Menurut TGB, begitu dia akrab disapa, para ulama sepakat bahwa istilah kafir berlaku untuk siapa pun yang tidak percaya dan ingkar kepada Allah dan Rasul-Nya serta pokok-pokok syariat. “Ini dari sisi akidah," tulisnya dalam akun Instragram resminya dan telah dikonfirmasi Republika.co.id di Jakarta, Selasa (5/3).
Namun, dalam muamalah, menurut TGB, Rasulullah SAW yang mulia mengajarkan umatnya untuk membangun hubungan saling menghormati dengan siapa pun. Maka, saat hijrah, Rasul menyepakati piagam bernegara bersama seluruh komponen di Madinah.
Menurut TGB, dalam piagam itu ada hak dan kewajiban yang sama.
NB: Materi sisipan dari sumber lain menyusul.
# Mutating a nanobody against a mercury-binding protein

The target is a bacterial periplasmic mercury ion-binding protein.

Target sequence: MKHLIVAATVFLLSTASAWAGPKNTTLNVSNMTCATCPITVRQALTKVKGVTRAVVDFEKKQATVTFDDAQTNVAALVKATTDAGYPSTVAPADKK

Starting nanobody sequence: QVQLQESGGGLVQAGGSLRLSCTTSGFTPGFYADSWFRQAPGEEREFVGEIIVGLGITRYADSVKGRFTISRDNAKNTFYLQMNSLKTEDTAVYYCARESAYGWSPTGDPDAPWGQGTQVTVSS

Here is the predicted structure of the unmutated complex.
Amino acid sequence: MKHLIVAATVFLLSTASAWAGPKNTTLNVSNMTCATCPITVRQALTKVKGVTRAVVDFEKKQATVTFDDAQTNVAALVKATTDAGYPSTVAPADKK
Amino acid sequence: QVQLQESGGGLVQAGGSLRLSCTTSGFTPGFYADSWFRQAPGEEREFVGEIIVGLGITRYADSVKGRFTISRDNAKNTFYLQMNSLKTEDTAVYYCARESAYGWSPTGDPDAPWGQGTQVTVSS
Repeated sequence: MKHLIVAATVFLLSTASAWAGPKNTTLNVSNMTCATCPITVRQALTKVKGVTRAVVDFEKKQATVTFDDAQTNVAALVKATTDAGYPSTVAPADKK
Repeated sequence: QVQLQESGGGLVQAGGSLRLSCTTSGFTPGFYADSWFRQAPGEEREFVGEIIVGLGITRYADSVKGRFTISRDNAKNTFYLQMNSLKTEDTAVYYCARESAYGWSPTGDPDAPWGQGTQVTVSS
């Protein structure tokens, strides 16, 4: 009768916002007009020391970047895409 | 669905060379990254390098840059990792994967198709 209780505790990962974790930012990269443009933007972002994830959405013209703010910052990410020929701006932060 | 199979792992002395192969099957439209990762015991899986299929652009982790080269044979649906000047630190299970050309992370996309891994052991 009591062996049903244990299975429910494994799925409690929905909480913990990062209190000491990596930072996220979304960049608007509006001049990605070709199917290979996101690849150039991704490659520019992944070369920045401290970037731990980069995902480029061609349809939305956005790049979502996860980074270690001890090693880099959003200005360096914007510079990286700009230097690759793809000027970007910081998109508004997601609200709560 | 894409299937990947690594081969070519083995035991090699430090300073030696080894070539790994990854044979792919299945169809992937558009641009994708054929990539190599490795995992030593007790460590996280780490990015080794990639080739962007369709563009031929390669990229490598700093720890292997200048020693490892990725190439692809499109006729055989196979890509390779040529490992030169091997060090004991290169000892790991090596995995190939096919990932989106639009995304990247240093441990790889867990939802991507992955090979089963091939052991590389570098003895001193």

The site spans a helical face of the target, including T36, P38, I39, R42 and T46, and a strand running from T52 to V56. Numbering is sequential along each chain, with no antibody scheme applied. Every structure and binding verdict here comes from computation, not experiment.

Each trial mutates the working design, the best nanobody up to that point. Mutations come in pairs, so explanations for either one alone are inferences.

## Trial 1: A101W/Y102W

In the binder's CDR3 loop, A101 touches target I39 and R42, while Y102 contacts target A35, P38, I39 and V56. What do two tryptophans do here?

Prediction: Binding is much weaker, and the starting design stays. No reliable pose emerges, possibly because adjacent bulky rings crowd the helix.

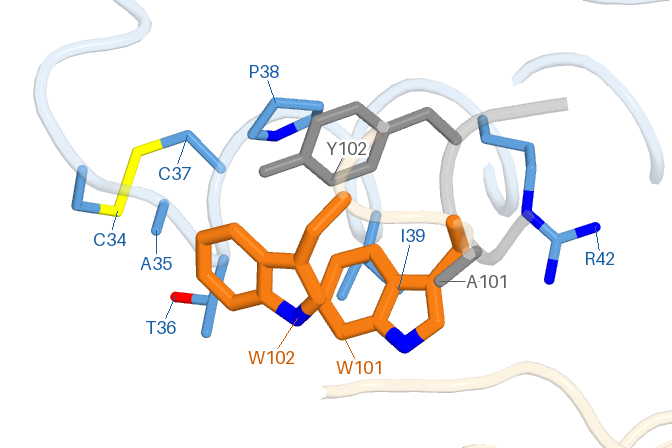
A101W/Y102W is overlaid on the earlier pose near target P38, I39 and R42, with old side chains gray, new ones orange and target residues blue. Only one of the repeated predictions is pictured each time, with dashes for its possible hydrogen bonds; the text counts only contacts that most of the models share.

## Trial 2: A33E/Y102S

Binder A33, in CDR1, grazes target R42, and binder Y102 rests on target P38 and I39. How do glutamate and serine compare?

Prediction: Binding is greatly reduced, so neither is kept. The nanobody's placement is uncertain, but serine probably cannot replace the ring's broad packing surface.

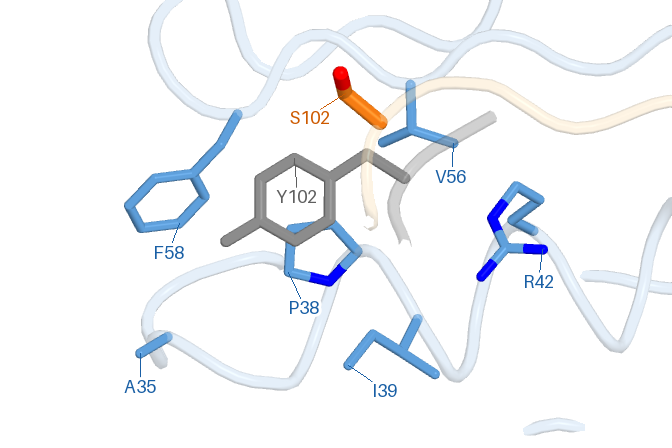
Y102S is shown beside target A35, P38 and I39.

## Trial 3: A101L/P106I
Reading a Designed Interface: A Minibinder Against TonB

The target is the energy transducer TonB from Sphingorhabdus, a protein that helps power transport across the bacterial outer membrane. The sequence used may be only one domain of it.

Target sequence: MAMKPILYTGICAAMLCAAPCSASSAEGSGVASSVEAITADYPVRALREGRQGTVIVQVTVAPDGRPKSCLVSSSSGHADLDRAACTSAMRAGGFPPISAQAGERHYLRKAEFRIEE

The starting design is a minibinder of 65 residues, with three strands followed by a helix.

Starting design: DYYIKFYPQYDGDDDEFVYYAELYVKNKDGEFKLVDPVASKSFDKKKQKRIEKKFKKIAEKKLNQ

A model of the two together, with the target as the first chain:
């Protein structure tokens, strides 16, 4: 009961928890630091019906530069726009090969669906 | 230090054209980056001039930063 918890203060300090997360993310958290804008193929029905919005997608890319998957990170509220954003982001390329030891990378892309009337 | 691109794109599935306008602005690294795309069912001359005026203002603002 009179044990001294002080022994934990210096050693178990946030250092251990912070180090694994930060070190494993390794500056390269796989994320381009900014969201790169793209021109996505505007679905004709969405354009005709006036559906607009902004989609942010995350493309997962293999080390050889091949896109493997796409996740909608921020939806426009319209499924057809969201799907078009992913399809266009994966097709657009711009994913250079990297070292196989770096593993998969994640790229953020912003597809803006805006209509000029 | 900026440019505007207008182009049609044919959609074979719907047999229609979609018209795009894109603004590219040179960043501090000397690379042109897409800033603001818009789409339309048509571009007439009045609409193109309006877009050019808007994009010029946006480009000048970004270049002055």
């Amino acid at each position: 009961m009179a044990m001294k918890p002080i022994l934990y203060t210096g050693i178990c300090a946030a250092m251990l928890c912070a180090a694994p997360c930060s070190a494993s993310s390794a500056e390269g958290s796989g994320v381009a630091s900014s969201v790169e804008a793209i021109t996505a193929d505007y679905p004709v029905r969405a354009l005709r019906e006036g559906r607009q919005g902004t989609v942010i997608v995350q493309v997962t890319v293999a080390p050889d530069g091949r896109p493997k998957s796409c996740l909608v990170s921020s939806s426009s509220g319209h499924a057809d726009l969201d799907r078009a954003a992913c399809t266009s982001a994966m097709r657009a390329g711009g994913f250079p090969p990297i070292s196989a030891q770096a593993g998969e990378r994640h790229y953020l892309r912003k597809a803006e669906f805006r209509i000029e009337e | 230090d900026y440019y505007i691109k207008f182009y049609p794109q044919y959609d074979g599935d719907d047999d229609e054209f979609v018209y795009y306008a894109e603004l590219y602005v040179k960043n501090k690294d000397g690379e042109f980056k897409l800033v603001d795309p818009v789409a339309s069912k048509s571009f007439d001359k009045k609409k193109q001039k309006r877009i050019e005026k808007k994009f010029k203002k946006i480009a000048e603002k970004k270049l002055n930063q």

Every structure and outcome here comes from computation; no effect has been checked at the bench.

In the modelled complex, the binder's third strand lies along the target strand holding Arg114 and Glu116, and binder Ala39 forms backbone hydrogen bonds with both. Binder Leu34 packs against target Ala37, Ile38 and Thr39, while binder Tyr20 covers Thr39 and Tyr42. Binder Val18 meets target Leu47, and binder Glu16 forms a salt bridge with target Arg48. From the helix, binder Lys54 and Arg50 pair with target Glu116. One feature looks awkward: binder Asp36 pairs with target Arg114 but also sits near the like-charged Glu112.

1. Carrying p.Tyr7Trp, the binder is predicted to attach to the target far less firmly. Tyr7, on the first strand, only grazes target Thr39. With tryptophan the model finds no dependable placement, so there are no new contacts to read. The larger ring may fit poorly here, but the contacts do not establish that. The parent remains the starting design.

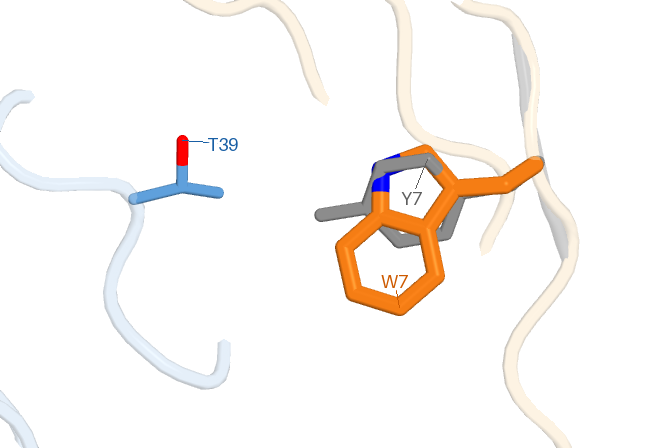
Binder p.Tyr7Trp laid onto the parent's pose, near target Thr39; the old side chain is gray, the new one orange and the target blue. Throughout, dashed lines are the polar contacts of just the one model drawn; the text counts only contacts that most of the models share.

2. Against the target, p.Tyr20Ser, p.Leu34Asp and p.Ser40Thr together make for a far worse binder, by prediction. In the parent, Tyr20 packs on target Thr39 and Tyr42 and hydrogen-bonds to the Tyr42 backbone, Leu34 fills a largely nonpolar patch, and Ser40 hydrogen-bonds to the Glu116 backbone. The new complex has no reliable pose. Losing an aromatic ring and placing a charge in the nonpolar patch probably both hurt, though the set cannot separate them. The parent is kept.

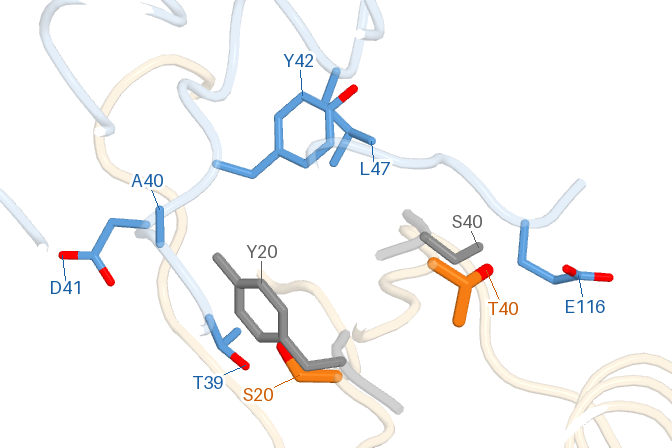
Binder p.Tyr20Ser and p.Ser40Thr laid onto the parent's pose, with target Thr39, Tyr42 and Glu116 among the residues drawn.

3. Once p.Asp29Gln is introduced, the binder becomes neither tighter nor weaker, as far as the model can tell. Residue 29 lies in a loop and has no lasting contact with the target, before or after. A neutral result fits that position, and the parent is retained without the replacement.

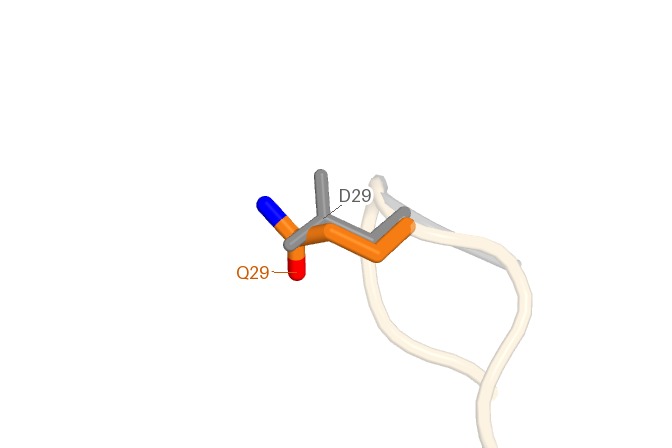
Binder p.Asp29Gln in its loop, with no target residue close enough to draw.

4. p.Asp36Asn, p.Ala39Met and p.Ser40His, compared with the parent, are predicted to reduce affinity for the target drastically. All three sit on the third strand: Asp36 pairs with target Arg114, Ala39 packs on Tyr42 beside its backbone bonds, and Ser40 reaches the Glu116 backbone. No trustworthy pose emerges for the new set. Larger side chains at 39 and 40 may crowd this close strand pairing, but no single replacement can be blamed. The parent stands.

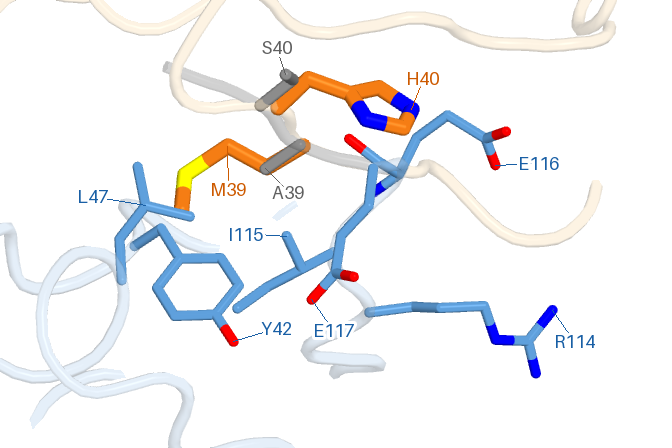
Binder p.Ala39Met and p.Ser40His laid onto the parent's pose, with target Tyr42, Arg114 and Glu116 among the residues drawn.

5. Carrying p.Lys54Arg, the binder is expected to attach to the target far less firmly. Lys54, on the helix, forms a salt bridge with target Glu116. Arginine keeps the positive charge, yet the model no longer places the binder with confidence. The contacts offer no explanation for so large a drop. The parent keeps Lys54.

Kata kafir tidak digunakan dalam piagam itu untuk menyebut kelompok-kelompok Yahudi yang ikut dalam kesepakatan itu karena Piagam Madinah bukan tentang prinsip akidah, melainkan tentang membangun ruang bersama untuk semua.
“Sekarang kita hidup di negara-bangsa, Negara Kesatuan Republik Indonesia. Dan salah satu bentuk persaudaraan yang wajib dijaga dengan sesungguh hati dan sekuat-kuatnya adalah persaudaraan sebangsa, ukhuwah wathaniyah,” tulis dia.
Menurut TGB, penyebutan kepada saudara sebangsa harus berpijak pada semangat persatuan dan persaudaraan. Maka menyebut orang yang beragama lain dengan sebutan non-Muslim tidak keliru dan bahkan lebih sesuai dengan semangat kita berbangsa.
“Itu sebabnya, dalam beragam acara publik, saat seorang Muslim memimpin doa, dia mengawali dengan ucapan, ‘izinkan saya membaca doa secara Islam dan bagi saudara yang non-Muslim agar menyesuaikan.’ Kalau kata non-Muslim diganti kafir, tentu sangat tidak nyaman untuk saudara-saudara yang beragama selain Islam.”
Dalam statusnya tersebut, TGB menyertakan foto penanda saat akan memasuki tanah suci Kota Makkah. Dalam rambu-rambu tersebut tertulis "non-Muslim" (li ghair al-Muslimin) dan bukan "orang-orang kafir" (li al-kafirin) dan tertulis pula "for non muslims", bukan "for disbelievers" atau "for kafir". “Bahkan di Arab Saudi pun, sebutan non-Muslim dipakai,” tulis dia dalam statusnya tersebut.